### Problem to solve
Wherever a line of the listing holds the string "minibinder", copy that line.

### Dataset entries

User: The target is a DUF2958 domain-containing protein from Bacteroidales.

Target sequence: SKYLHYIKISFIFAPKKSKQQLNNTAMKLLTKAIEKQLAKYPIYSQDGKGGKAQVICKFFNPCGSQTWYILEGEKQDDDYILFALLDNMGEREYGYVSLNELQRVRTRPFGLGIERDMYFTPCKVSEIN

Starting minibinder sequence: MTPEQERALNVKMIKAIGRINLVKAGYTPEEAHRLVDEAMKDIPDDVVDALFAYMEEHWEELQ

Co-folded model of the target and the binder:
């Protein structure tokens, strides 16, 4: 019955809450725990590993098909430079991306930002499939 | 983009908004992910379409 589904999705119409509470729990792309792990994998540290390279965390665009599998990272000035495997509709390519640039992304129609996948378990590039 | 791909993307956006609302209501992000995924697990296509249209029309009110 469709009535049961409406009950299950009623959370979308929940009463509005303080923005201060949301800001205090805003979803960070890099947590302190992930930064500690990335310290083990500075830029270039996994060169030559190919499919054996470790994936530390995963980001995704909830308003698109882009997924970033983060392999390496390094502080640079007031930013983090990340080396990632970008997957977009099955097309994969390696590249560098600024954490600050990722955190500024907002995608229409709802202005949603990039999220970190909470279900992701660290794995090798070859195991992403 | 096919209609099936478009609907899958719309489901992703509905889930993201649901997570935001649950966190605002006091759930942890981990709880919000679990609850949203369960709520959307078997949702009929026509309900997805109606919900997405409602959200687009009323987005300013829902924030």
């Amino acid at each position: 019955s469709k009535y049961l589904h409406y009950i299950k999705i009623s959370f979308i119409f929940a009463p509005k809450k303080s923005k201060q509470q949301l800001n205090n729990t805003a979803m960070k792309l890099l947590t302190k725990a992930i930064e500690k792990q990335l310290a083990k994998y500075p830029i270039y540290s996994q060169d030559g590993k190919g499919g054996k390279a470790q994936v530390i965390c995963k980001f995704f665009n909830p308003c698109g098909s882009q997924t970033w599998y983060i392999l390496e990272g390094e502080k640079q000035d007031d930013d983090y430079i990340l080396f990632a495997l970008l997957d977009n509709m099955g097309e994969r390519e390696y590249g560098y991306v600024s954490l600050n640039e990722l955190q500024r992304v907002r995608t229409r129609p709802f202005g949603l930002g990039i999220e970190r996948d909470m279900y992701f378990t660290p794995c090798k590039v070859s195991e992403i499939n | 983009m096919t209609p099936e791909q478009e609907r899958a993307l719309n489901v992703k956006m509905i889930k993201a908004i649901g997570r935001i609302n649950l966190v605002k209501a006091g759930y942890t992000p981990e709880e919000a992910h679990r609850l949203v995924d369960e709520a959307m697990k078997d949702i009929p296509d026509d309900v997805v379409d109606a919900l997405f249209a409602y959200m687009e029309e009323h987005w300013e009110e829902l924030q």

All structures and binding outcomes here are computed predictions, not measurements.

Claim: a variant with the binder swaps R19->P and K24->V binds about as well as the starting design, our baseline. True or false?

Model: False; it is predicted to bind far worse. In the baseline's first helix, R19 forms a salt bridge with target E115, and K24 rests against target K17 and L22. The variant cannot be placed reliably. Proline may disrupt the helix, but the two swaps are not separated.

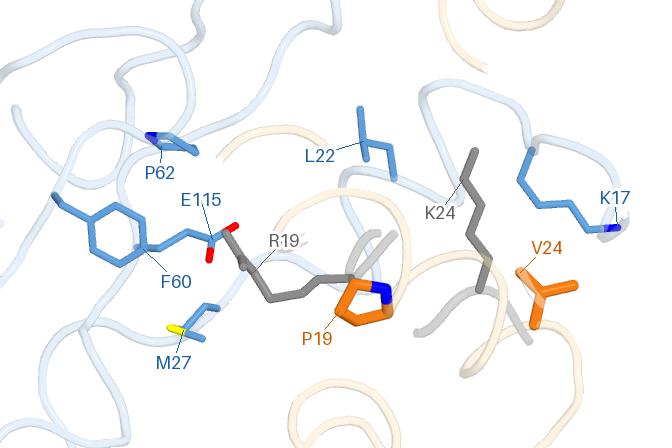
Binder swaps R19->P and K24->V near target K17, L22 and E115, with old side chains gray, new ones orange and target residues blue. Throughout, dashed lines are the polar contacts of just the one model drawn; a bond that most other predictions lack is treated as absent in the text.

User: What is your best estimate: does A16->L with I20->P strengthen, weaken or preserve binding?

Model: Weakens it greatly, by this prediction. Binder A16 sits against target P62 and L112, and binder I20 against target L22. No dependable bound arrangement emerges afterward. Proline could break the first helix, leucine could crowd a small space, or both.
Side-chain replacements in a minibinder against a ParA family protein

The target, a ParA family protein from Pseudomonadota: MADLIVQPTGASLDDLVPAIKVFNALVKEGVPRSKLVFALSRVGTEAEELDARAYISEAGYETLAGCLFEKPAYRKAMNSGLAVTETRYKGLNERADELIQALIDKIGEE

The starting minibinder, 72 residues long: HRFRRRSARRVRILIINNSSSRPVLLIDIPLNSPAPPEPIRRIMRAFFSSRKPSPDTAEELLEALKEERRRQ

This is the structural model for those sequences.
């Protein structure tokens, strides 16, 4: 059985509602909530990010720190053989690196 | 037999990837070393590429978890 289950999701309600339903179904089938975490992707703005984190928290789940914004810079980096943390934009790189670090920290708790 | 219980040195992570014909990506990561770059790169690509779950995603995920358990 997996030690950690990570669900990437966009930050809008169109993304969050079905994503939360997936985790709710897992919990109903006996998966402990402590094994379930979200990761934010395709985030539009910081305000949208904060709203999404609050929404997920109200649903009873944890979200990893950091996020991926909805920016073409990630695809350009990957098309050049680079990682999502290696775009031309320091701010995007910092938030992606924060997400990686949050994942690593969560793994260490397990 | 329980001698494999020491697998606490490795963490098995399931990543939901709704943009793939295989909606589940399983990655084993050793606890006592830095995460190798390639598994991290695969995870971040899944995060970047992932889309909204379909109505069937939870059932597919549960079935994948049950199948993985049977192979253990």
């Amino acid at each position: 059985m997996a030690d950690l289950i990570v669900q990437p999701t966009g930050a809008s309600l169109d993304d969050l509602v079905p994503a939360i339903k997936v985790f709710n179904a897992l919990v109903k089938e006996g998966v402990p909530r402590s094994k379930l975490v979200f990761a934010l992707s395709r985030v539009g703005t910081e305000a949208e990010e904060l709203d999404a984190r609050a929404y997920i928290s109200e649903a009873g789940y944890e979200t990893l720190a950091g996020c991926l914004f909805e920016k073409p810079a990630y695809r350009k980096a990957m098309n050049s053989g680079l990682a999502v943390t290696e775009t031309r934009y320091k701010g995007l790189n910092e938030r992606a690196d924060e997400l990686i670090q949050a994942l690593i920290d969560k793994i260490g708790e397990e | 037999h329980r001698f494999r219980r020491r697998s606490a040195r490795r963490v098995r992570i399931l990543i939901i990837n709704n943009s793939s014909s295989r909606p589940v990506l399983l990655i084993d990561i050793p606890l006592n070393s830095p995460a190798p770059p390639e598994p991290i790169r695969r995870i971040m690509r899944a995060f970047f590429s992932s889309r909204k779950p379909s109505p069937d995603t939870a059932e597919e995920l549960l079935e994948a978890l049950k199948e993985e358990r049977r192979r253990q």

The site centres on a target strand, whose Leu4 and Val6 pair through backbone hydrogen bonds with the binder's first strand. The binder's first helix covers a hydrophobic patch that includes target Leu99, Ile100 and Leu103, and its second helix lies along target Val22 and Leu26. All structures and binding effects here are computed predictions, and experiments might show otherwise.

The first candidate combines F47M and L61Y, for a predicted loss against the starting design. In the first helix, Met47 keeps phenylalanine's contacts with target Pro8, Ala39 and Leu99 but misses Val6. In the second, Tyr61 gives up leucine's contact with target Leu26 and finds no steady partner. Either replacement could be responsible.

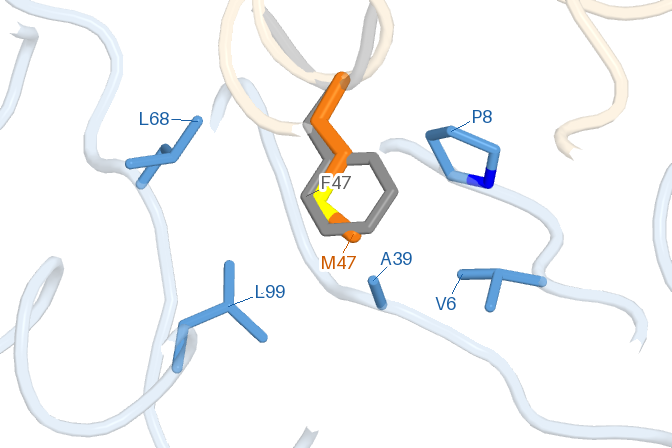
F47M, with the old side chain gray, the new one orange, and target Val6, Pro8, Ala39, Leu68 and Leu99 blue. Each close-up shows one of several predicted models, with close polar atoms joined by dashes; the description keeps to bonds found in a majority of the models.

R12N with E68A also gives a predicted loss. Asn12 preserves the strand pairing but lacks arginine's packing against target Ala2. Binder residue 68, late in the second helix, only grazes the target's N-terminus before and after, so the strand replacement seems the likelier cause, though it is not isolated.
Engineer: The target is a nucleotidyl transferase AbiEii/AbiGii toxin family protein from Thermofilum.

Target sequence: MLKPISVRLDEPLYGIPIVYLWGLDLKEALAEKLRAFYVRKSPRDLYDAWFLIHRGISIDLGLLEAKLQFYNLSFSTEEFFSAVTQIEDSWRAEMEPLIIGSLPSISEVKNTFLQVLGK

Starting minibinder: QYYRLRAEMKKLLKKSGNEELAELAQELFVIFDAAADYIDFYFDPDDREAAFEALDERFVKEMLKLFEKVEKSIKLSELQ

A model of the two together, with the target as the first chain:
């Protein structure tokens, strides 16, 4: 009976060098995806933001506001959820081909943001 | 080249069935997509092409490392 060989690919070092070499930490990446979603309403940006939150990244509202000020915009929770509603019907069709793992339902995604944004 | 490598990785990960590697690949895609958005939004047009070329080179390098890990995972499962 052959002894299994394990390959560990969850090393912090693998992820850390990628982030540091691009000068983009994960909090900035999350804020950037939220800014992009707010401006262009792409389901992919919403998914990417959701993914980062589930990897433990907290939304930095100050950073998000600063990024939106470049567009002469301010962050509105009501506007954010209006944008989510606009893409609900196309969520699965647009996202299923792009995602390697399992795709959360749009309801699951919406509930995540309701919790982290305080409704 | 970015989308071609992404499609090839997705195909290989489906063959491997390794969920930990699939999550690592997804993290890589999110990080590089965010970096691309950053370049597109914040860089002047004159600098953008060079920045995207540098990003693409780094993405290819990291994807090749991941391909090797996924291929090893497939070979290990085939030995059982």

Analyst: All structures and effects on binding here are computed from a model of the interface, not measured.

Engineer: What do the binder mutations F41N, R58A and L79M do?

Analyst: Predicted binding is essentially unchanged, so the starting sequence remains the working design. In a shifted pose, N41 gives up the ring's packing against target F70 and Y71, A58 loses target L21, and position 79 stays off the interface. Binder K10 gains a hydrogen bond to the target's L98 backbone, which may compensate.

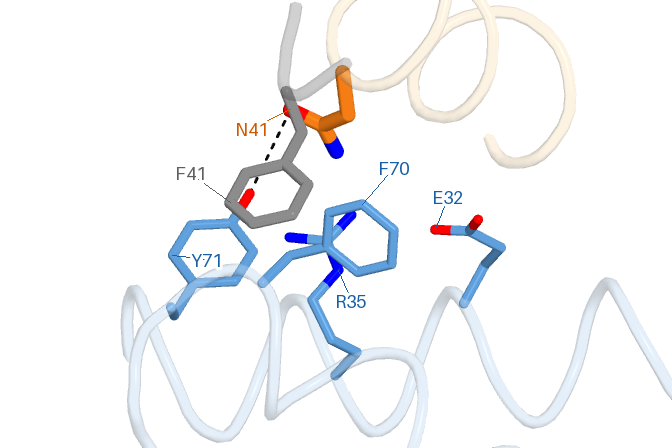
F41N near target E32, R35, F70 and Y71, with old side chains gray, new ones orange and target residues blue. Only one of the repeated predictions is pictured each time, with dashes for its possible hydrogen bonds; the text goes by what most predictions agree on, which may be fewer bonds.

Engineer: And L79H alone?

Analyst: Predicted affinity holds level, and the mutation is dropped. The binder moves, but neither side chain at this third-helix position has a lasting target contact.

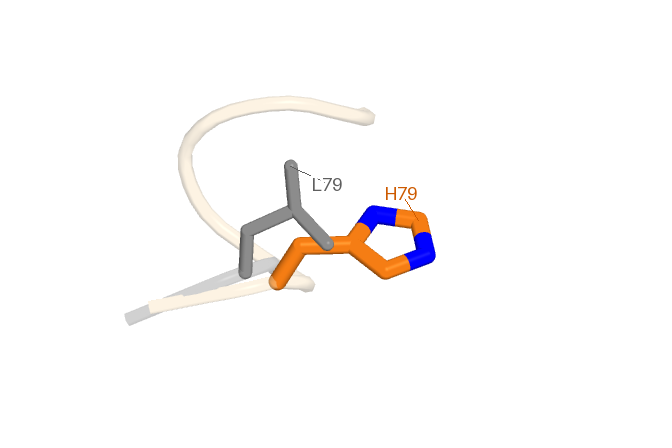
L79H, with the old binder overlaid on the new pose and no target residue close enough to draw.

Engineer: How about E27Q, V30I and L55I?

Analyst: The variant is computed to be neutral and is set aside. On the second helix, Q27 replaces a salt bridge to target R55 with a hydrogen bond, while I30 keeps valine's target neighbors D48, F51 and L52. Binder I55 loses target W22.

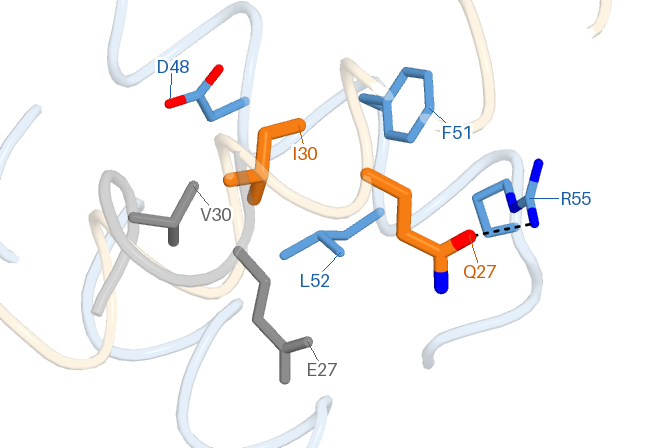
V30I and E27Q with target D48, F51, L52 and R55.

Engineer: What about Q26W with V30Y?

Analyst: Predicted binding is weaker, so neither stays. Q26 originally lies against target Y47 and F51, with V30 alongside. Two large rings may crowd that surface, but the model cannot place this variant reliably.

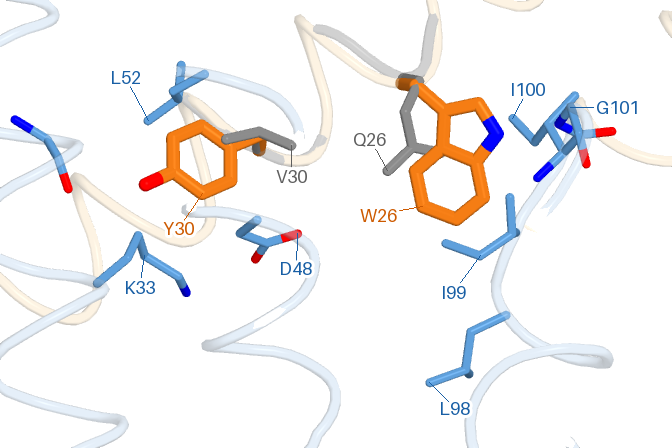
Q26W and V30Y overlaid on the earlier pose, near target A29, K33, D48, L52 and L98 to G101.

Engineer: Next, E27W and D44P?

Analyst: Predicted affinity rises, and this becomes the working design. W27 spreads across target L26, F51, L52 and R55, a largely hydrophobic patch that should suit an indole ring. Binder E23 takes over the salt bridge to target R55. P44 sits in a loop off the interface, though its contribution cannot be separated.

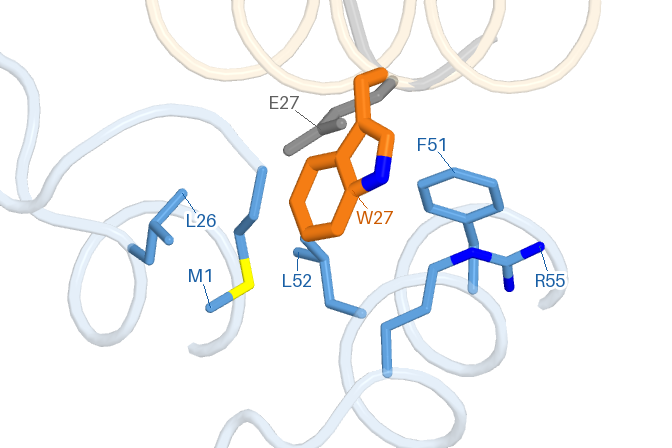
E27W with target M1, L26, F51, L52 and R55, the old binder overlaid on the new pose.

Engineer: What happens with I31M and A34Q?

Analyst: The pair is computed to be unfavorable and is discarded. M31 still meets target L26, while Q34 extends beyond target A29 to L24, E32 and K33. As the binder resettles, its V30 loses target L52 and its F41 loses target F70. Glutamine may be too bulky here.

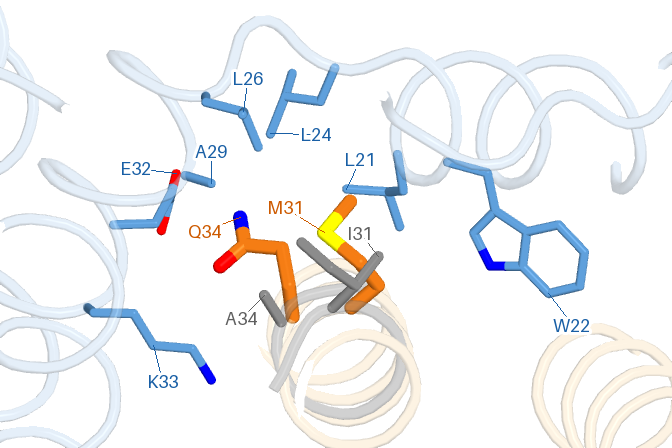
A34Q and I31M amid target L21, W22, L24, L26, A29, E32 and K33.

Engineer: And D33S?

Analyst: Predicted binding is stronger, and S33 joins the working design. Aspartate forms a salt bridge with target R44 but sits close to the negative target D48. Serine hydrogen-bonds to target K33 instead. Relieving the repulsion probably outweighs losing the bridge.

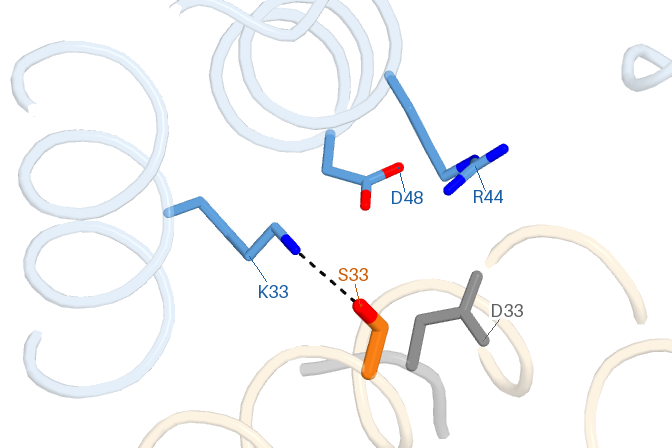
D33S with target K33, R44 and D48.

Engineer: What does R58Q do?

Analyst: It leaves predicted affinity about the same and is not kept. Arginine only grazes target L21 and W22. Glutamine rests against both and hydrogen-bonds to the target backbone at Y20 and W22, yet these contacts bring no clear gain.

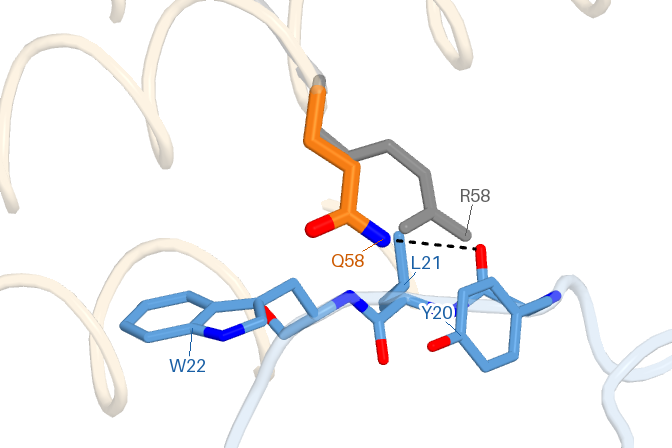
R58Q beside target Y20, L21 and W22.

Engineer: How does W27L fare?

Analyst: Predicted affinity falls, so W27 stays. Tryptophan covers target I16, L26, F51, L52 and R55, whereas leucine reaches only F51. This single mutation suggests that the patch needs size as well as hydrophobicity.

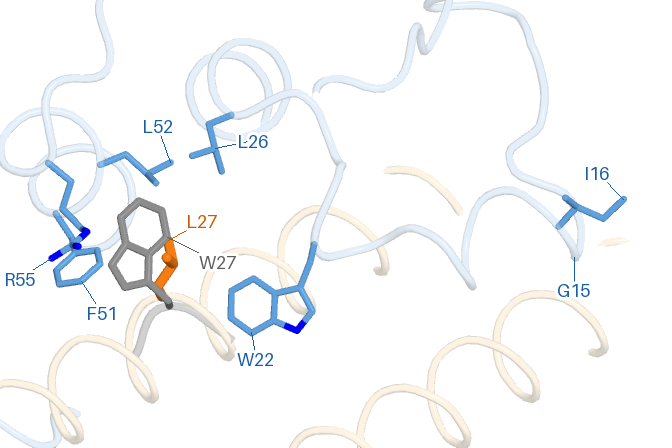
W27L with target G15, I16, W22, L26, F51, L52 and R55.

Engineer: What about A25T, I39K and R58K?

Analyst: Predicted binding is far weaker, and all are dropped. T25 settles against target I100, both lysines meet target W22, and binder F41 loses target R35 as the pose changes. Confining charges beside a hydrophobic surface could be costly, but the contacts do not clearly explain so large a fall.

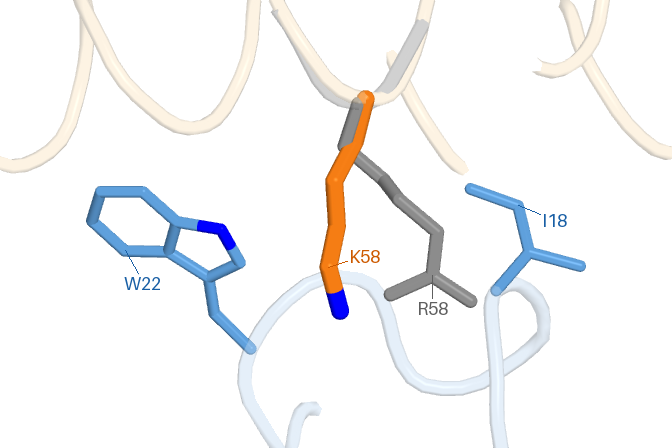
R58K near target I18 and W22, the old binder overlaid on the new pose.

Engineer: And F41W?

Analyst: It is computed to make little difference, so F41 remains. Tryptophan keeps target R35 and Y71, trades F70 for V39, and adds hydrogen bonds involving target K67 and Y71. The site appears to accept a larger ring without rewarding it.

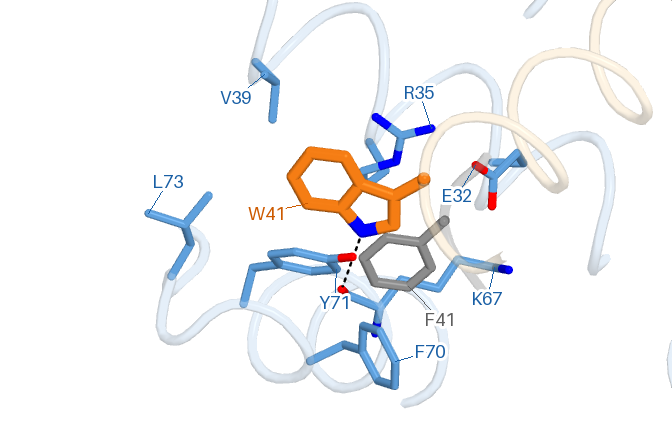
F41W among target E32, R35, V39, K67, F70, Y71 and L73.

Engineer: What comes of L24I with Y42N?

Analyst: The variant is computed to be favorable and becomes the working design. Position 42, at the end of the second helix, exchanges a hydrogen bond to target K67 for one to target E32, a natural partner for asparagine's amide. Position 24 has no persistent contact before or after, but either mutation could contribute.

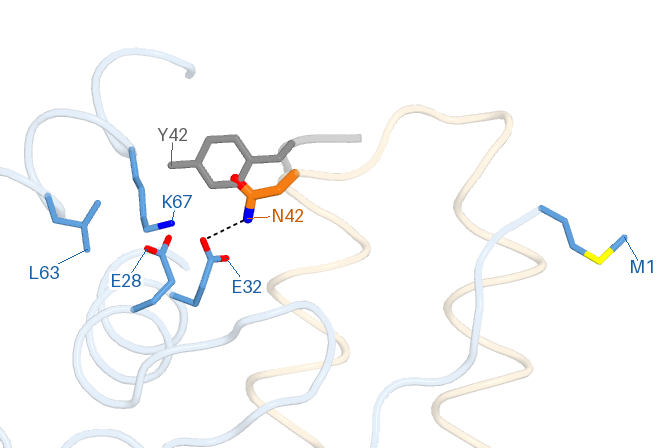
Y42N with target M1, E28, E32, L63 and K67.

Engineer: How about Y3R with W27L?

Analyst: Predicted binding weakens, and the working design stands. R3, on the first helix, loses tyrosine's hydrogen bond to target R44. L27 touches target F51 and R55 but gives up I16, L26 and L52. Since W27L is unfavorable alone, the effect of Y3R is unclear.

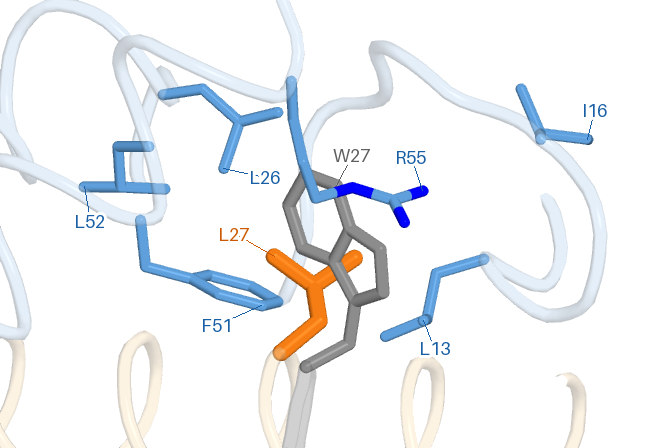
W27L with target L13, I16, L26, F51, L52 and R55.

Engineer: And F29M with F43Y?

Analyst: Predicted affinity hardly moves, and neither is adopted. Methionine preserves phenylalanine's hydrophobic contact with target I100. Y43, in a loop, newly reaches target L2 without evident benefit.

### Answer
Starting minibinder sequence: MTPEQERALNVKMIKAIGRINLVKAGYTPEEAHRLVDEAMKDIPDDVVDALFAYMEEHWEELQ
Side-chain replacements in a minibinder against a ParA family protein
The starting minibinder, 72 residues long: HRFRRRSARRVRILIINNSSSRPVLLIDIPLNSPAPPEPIRRIMRAFFSSRKPSPDTAEELLEALKEERRRQ
Starting minibinder: QYYRLRAEMKKLLKKSGNEELAELAQELFVIFDAAADYIDFYFDPDDREAAFEALDERFVKEMLKLFEKVEKSIKLSELQ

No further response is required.